◆ Work to complete
Every record below must be retyped exactly, with the pictures left out.

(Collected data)

§

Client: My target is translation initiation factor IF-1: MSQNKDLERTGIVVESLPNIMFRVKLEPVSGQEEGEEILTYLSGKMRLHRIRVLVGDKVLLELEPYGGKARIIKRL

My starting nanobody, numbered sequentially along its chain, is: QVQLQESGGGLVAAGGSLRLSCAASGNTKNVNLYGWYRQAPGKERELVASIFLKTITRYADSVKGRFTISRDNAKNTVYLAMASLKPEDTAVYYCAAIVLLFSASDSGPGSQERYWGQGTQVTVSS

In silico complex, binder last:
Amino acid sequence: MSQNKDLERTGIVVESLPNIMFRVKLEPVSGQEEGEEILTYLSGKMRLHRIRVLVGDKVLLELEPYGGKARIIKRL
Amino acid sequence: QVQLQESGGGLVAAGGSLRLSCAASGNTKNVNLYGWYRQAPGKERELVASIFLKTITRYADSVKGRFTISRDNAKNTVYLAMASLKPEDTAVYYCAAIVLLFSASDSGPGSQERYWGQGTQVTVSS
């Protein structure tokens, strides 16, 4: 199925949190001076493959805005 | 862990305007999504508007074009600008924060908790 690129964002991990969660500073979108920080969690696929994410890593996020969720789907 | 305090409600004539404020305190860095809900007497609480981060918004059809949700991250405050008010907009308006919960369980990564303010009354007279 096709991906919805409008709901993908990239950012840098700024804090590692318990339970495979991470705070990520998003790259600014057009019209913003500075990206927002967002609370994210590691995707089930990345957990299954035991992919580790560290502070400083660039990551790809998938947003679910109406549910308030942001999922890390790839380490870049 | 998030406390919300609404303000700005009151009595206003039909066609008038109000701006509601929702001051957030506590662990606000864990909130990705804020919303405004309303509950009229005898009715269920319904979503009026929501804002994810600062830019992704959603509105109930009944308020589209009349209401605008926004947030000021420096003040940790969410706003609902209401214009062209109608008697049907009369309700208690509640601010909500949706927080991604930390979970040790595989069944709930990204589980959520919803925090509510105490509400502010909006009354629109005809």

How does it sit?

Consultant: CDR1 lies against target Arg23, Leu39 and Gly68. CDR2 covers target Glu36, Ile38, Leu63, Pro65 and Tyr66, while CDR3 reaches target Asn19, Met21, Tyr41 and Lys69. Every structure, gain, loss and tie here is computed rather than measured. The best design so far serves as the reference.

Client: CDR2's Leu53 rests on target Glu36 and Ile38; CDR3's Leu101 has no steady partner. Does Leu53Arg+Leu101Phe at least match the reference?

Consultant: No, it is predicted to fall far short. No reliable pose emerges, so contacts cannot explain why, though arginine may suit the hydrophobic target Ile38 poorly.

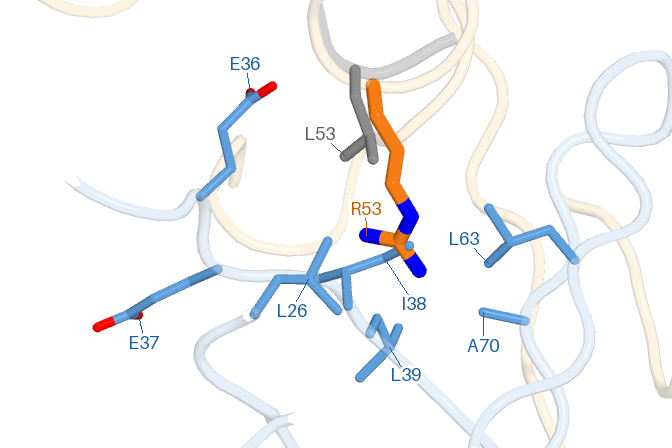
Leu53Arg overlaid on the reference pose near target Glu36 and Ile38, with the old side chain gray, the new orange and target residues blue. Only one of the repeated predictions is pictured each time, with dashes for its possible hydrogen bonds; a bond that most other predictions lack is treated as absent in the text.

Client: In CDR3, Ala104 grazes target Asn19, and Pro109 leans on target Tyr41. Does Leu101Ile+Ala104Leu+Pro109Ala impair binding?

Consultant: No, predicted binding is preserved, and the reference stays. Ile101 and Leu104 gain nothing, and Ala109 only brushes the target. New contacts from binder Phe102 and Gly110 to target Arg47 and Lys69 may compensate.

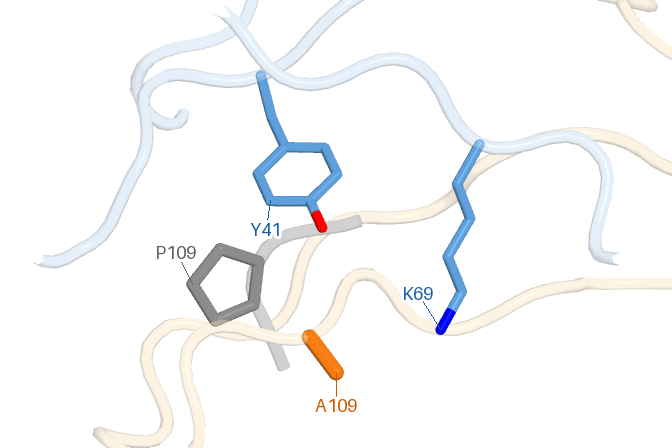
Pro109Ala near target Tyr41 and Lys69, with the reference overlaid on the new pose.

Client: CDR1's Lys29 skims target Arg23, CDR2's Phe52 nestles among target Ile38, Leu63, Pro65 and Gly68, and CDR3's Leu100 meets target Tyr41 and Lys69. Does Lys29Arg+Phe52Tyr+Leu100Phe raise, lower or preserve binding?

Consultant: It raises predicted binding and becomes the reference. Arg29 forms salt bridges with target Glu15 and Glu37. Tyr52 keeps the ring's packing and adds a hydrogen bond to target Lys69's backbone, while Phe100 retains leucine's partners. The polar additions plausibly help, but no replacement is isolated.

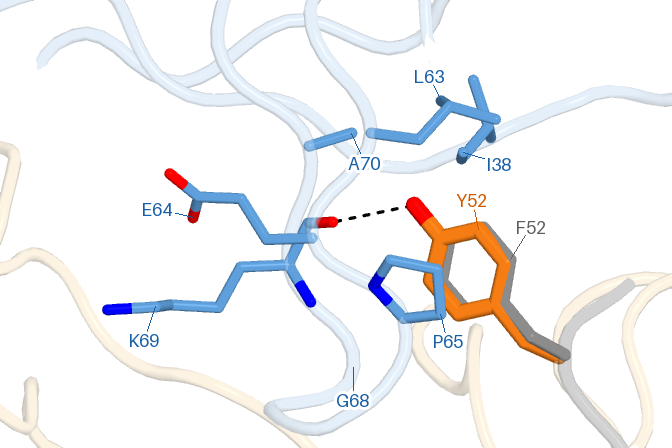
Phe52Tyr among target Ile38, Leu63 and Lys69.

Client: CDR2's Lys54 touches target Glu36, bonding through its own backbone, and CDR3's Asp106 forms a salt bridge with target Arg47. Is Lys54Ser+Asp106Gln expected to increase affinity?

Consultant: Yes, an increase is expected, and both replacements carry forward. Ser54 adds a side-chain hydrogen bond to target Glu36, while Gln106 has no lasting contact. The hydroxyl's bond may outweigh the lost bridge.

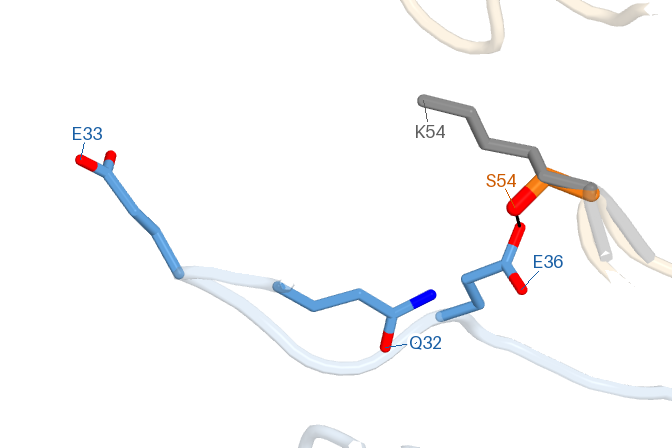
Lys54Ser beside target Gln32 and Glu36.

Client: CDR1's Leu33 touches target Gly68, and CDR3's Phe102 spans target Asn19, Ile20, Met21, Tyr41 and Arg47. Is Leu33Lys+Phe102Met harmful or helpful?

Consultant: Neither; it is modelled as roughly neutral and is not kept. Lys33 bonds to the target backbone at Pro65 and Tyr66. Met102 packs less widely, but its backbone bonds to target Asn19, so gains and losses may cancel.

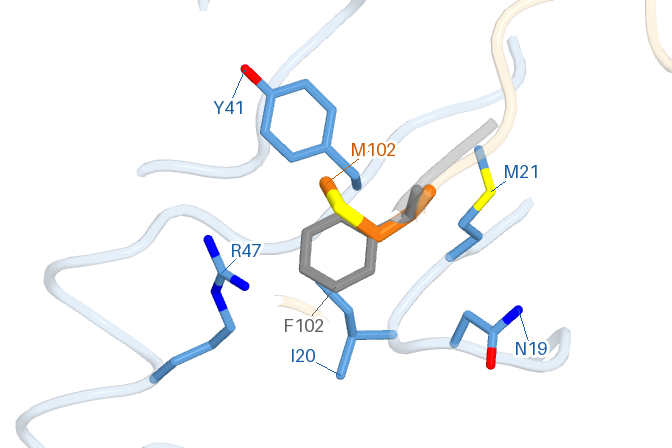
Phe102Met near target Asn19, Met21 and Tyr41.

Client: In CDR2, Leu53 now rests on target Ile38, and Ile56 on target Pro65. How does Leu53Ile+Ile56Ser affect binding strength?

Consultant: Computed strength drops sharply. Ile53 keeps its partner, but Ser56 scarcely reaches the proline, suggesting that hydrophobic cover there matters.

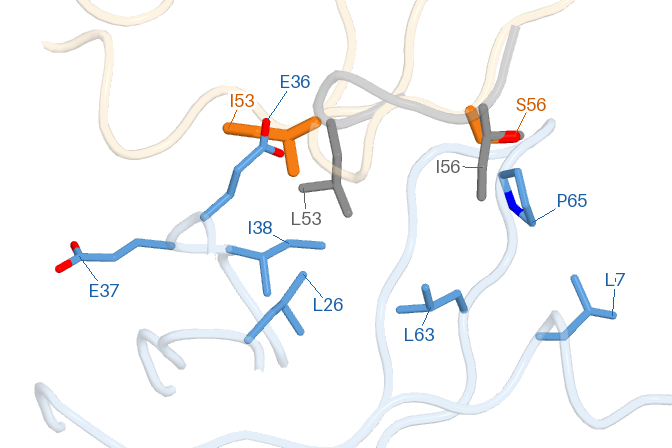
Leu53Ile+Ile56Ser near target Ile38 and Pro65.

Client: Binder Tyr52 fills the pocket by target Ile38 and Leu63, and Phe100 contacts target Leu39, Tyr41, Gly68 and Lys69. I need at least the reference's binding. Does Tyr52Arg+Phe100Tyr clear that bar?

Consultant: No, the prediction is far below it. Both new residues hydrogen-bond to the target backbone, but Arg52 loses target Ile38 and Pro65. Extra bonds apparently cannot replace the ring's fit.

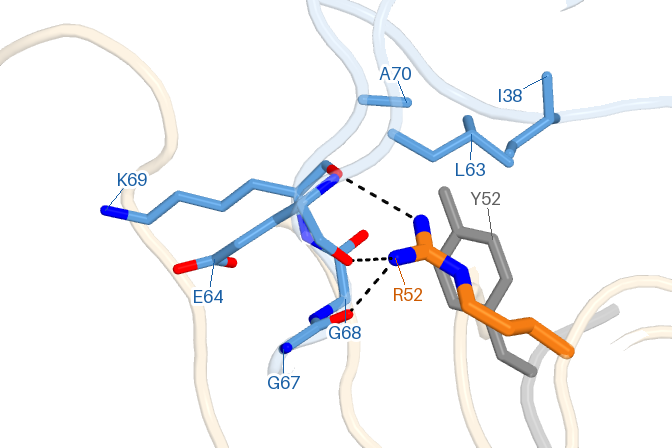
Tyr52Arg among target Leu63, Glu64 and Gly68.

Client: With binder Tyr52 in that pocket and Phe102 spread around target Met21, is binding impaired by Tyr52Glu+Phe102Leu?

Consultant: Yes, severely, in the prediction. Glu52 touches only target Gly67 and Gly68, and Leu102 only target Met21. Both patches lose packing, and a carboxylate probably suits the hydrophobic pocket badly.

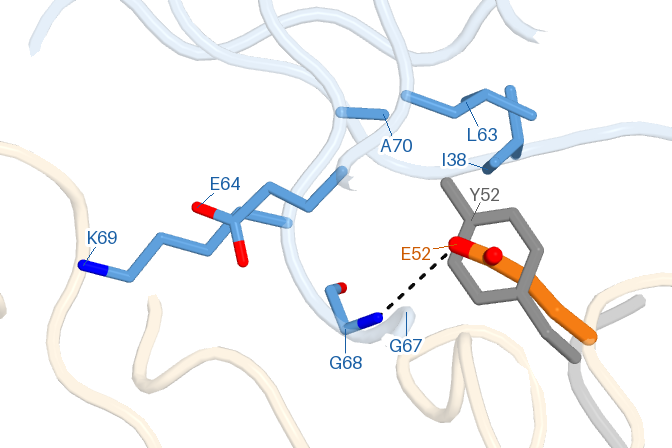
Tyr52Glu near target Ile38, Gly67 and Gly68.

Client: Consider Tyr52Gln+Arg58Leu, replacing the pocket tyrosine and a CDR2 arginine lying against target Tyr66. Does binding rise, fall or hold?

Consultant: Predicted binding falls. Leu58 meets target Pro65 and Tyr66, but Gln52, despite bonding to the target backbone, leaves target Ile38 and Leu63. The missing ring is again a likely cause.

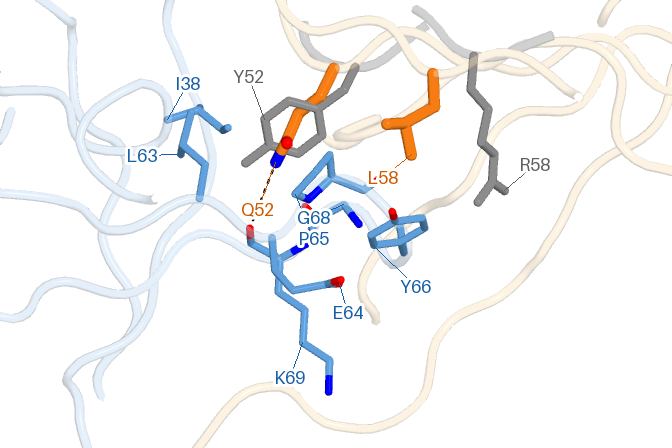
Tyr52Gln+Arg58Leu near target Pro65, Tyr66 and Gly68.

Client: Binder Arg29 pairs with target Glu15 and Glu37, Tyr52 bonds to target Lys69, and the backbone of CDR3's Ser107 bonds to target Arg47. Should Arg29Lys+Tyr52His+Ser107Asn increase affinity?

§

◆ Solved problem
Client: My target is translation initiation factor IF-1: MSQNKDLERTGIVVESLPNIMFRVKLEPVSGQEEGEEILTYLSGKMRLHRIRVLVGDKVLLELEPYGGKARIIKRL

My starting nanobody, numbered sequentially along its chain, is: QVQLQESGGGLVAAGGSLRLSCAASGNTKNVNLYGWYRQAPGKERELVASIFLKTITRYADSVKGRFTISRDNAKNTVYLAMASLKPEDTAVYYCAAIVLLFSASDSGPGSQERYWGQGTQVTVSS

In silico complex, binder last:
Amino acid sequence: MSQNKDLERTGIVVESLPNIMFRVKLEPVSGQEEGEEILTYLSGKMRLHRIRVLVGDKVLLELEPYGGKARIIKRL
Amino acid sequence: QVQLQESGGGLVAAGGSLRLSCAASGNTKNVNLYGWYRQAPGKERELVASIFLKTITRYADSVKGRFTISRDNAKNTVYLAMASLKPEDTAVYYCAAIVLLFSASDSGPGSQERYWGQGTQVTVSS
């Protein structure tokens, strides 16, 4: 199925949190001076493959805005 | 862990305007999504508007074009600008924060908790 690129964002991990969660500073979108920080969690696929994410890593996020969720789907 | 305090409600004539404020305190860095809900007497609480981060918004059809949700991250405050008010907009308006919960369980990564303010009354007279 096709991906919805409008709901993908990239950012840098700024804090590692318990339970495979991470705070990520998003790259600014057009019209913003500075990206927002967002609370994210590691995707089930990345957990299954035991992919580790560290502070400083660039990551790809998938947003679910109406549910308030942001999922890390790839380490870049 | 998030406390919300609404303000700005009151009595206003039909066609008038109000701006509601929702001051957030506590662990606000864990909130990705804020919303405004309303509950009229005898009715269920319904979503009026929501804002994810600062830019992704959603509105109930009944308020589209009349209401605008926004947030000021420096003040940790969410706003609902209401214009062209109608008697049907009369309700208690509640601010909500949706927080991604930390979970040790595989069944709930990204589980959520919803925090509510105490509400502010909006009354629109005809």

How does it sit?

Consultant: CDR1 lies against target Arg23, Leu39 and Gly68. CDR2 covers target Glu36, Ile38, Leu63, Pro65 and Tyr66, while CDR3 reaches target Asn19, Met21, Tyr41 and Lys69. Every structure, gain, loss and tie here is computed rather than measured. The best design so far serves as the reference.

Client: CDR2's Leu53 rests on target Glu36 and Ile38; CDR3's Leu101 has no steady partner. Does Leu53Arg+Leu101Phe at least match the reference?

Consultant: No, it is predicted to fall far short. No reliable pose emerges, so contacts cannot explain why, though arginine may suit the hydrophobic target Ile38 poorly.

Leu53Arg overlaid on the reference pose near target Glu36 and Ile38, with the old side chain gray, the new orange and target residues blue. Only one of the repeated predictions is pictured each time, with dashes for its possible hydrogen bonds; a bond that most other predictions lack is treated as absent in the text.

Client: In CDR3, Ala104 grazes target Asn19, and Pro109 leans on target Tyr41. Does Leu101Ile+Ala104Leu+Pro109Ala impair binding?

Consultant: No, predicted binding is preserved, and the reference stays. Ile101 and Leu104 gain nothing, and Ala109 only brushes the target. New contacts from binder Phe102 and Gly110 to target Arg47 and Lys69 may compensate.

Pro109Ala near target Tyr41 and Lys69, with the reference overlaid on the new pose.

Client: CDR1's Lys29 skims target Arg23, CDR2's Phe52 nestles among target Ile38, Leu63, Pro65 and Gly68, and CDR3's Leu100 meets target Tyr41 and Lys69. Does Lys29Arg+Phe52Tyr+Leu100Phe raise, lower or preserve binding?

Consultant: It raises predicted binding and becomes the reference. Arg29 forms salt bridges with target Glu15 and Glu37. Tyr52 keeps the ring's packing and adds a hydrogen bond to target Lys69's backbone, while Phe100 retains leucine's partners. The polar additions plausibly help, but no replacement is isolated.

Phe52Tyr among target Ile38, Leu63 and Lys69.

Client: CDR2's Lys54 touches target Glu36, bonding through its own backbone, and CDR3's Asp106 forms a salt bridge with target Arg47. Is Lys54Ser+Asp106Gln expected to increase affinity?

Consultant: Yes, an increase is expected, and both replacements carry forward. Ser54 adds a side-chain hydrogen bond to target Glu36, while Gln106 has no lasting contact. The hydroxyl's bond may outweigh the lost bridge.

Lys54Ser beside target Gln32 and Glu36.

Client: CDR1's Leu33 touches target Gly68, and CDR3's Phe102 spans target Asn19, Ile20, Met21, Tyr41 and Arg47. Is Leu33Lys+Phe102Met harmful or helpful?

Consultant: Neither; it is modelled as roughly neutral and is not kept. Lys33 bonds to the target backbone at Pro65 and Tyr66. Met102 packs less widely, but its backbone bonds to target Asn19, so gains and losses may cancel.

Phe102Met near target Asn19, Met21 and Tyr41.

Client: In CDR2, Leu53 now rests on target Ile38, and Ile56 on target Pro65. How does Leu53Ile+Ile56Ser affect binding strength?

Consultant: Computed strength drops sharply. Ile53 keeps its partner, but Ser56 scarcely reaches the proline, suggesting that hydrophobic cover there matters.

Leu53Ile+Ile56Ser near target Ile38 and Pro65.

Client: Binder Tyr52 fills the pocket by target Ile38 and Leu63, and Phe100 contacts target Leu39, Tyr41, Gly68 and Lys69. I need at least the reference's binding. Does Tyr52Arg+Phe100Tyr clear that bar?

Consultant: No, the prediction is far below it. Both new residues hydrogen-bond to the target backbone, but Arg52 loses target Ile38 and Pro65. Extra bonds apparently cannot replace the ring's fit.

Tyr52Arg among target Leu63, Glu64 and Gly68.

Client: With binder Tyr52 in that pocket and Phe102 spread around target Met21, is binding impaired by Tyr52Glu+Phe102Leu?

Consultant: Yes, severely, in the prediction. Glu52 touches only target Gly67 and Gly68, and Leu102 only target Met21. Both patches lose packing, and a carboxylate probably suits the hydrophobic pocket badly.

Tyr52Glu near target Ile38, Gly67 and Gly68.

Client: Consider Tyr52Gln+Arg58Leu, replacing the pocket tyrosine and a CDR2 arginine lying against target Tyr66. Does binding rise, fall or hold?

Consultant: Predicted binding falls. Leu58 meets target Pro65 and Tyr66, but Gln52, despite bonding to the target backbone, leaves target Ile38 and Leu63. The missing ring is again a likely cause.

Tyr52Gln+Arg58Leu near target Pro65, Tyr66 and Gly68.

Client: Binder Arg29 pairs with target Glu15 and Glu37, Tyr52 bonds to target Lys69, and the backbone of CDR3's Ser107 bonds to target Arg47. Should Arg29Lys+Tyr52His+Ser107Asn increase affinity?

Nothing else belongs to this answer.